15. Неаполитанский съезд. Фашистская революция. Муссолини и парламент

10 октября 1922 собирается в Болоньи съезд либералов. Тревожная обстановка, насыщенная кризисом, не вливает, однако, свежих сил в эту старую партию. Съезд проходит в мелких внутренних распрях, под аккомпанемент почтенных, но бессильных слов: «авторитет закона», «достоинство государства», «покушения справа и слева»… Две худосочные шеренги «молодых либералов» в рубашках хаки охраняют съезд: комичное подражание фашистам, лишь оттеняющее беспомощность его авторов…

Социалисты после провала последней стачки переживали тоже состояние глубокого упадка. Внутрипартийные раздоры достигли кульминационного пункта. Коммунисты держали себя по отношению к социал-предателям злейшими врагами. Новый раскол социалистической партии в сентябре 1922 довершал процесс разложения. Массы, шедшие за красной революцией, были отчасти терроризированы, но еще больше разочарованы. Газеты писали, что некто Джиованни Эпозито, бедный неаполитанский рабочий, назвавший в декабре 1919 г. своего новорожденного сына Лениным, теперь просил разрешения короля переименовать малолетнего Ленина в Бенито Муссолини. Этот Эпозито явился лишь красочным символом перемены в массовых настроениях, словно живою иллюстрацией язвительных слов старика Лебона о среднем человеке из народа, который будто бы – «всегда приветствовал тех, кто разрушал алтари и троны, но еще воодушевленнее приветствовал тех, кто их восстанавливал»…[66]

24 октября открылся в Неаполе фашистский съезд: прелюдия переворота.
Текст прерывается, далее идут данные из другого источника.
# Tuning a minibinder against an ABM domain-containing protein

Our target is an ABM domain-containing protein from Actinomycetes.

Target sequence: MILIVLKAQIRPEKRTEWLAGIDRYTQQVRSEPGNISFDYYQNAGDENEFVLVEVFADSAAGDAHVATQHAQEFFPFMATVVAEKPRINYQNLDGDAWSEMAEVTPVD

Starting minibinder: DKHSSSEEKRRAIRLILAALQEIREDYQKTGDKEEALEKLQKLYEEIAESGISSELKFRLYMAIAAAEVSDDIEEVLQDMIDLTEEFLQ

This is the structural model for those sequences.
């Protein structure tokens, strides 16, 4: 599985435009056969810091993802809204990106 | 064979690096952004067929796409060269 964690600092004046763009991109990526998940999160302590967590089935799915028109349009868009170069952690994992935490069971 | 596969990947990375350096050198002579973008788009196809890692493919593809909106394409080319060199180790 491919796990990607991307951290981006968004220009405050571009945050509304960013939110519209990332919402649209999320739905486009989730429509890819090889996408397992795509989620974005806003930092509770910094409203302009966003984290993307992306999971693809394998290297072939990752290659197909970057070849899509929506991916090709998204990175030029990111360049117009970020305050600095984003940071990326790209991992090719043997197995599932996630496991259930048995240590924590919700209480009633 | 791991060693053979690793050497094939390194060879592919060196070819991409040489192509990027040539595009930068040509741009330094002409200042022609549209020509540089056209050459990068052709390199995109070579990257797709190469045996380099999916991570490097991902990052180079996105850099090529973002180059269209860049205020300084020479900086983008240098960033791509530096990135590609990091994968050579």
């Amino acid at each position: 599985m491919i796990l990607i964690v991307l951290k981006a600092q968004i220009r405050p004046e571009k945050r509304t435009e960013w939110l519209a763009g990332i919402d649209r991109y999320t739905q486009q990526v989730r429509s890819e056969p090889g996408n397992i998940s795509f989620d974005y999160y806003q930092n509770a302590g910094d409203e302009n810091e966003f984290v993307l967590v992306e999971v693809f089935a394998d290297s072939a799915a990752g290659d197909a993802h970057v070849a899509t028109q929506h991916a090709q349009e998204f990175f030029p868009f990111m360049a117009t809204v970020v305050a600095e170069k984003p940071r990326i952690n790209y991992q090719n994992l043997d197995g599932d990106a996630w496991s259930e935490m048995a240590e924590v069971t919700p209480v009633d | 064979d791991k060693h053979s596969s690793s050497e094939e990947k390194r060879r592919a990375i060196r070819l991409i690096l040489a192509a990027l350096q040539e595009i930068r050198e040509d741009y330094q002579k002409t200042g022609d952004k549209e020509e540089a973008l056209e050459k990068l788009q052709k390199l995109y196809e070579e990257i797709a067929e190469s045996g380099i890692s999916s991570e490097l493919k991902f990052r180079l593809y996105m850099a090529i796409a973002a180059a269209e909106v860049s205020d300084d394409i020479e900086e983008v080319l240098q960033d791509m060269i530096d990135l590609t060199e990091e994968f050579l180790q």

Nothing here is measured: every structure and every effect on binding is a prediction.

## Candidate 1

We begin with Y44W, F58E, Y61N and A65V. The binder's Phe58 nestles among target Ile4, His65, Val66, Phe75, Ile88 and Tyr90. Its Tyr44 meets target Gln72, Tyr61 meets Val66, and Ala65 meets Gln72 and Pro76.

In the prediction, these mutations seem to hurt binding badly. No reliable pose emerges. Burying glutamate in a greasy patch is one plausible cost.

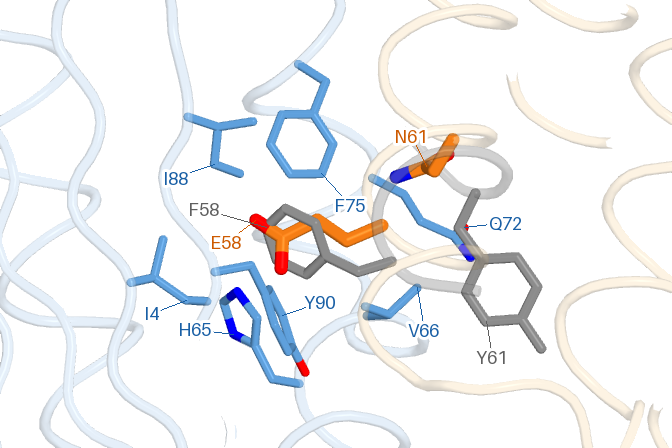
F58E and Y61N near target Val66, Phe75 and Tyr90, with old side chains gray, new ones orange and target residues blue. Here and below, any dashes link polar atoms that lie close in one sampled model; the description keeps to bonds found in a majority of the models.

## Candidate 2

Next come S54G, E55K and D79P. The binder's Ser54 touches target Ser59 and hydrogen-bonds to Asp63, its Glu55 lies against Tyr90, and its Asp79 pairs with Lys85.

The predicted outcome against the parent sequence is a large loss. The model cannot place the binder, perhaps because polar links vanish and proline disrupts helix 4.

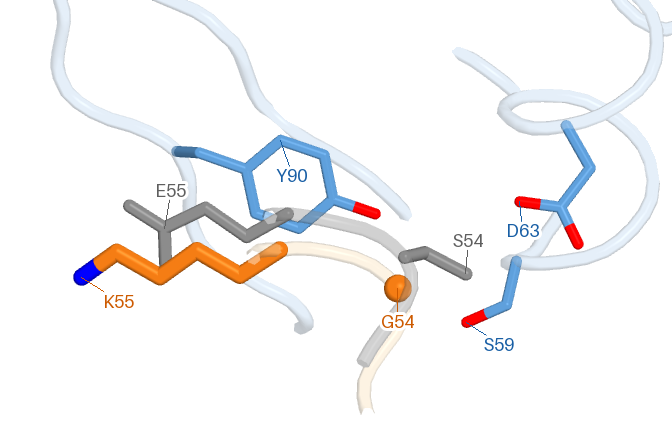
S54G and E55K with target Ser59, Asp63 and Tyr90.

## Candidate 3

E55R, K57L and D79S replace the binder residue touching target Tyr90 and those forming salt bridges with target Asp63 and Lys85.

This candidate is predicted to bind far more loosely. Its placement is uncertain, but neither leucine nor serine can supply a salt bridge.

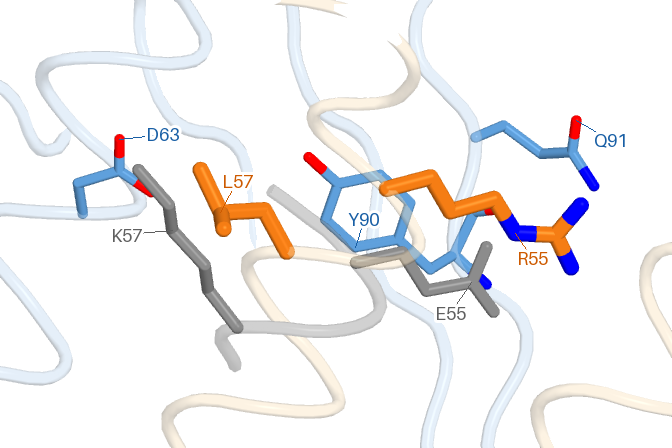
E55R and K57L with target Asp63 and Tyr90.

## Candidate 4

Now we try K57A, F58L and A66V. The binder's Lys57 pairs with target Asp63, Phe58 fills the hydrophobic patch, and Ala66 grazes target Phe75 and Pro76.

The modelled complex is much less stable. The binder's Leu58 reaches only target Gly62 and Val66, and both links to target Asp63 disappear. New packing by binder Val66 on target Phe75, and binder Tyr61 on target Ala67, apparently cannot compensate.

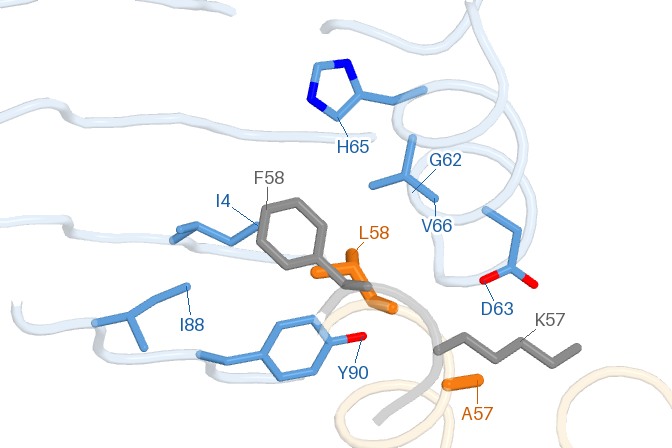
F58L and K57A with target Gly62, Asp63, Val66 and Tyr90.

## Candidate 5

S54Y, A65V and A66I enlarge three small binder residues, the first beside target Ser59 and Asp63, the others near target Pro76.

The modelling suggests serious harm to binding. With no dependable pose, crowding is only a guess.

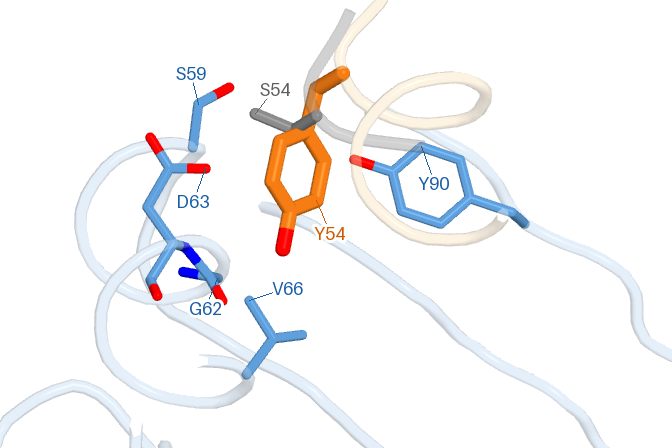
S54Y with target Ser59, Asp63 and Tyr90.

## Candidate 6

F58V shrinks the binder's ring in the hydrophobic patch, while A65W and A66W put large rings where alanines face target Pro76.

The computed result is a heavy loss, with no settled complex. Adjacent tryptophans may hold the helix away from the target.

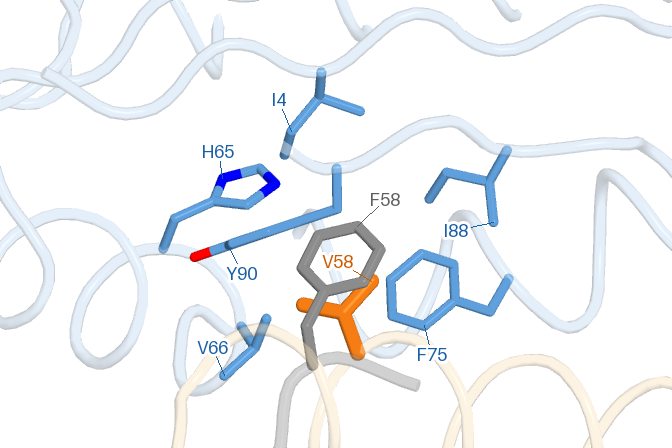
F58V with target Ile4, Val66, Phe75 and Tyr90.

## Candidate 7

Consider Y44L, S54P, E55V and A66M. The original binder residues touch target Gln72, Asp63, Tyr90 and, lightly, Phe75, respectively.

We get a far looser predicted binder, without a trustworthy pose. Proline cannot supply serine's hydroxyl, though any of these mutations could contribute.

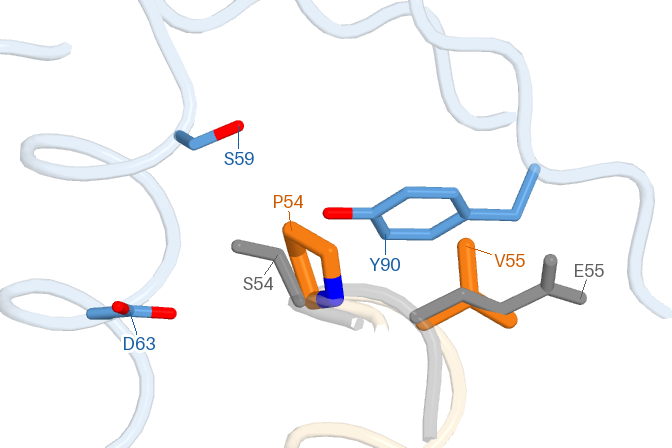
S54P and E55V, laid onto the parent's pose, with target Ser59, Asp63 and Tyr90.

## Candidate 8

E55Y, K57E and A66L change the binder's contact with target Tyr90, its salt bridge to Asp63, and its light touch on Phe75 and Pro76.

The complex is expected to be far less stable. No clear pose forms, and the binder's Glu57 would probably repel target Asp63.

Кроме делегатов, на съезд со всех концов Италии явилось несколько десятков тысяч черных рубашек: посмотреть, послушать, приветствовать вождя, продемонстрировать силы фашизма. Повсюду слышались фашистские песни, царило веселье, город принял праздничный вид, жадные до зрелищ неаполитанцы были довольны. Правительство, чуя недоброе, распорядилось принять кое-какие меры. Были усилены наряды полиции, держались наготове войска. Но не было уверенности, что полиция и войска в глубине души – не на стороне фашистов…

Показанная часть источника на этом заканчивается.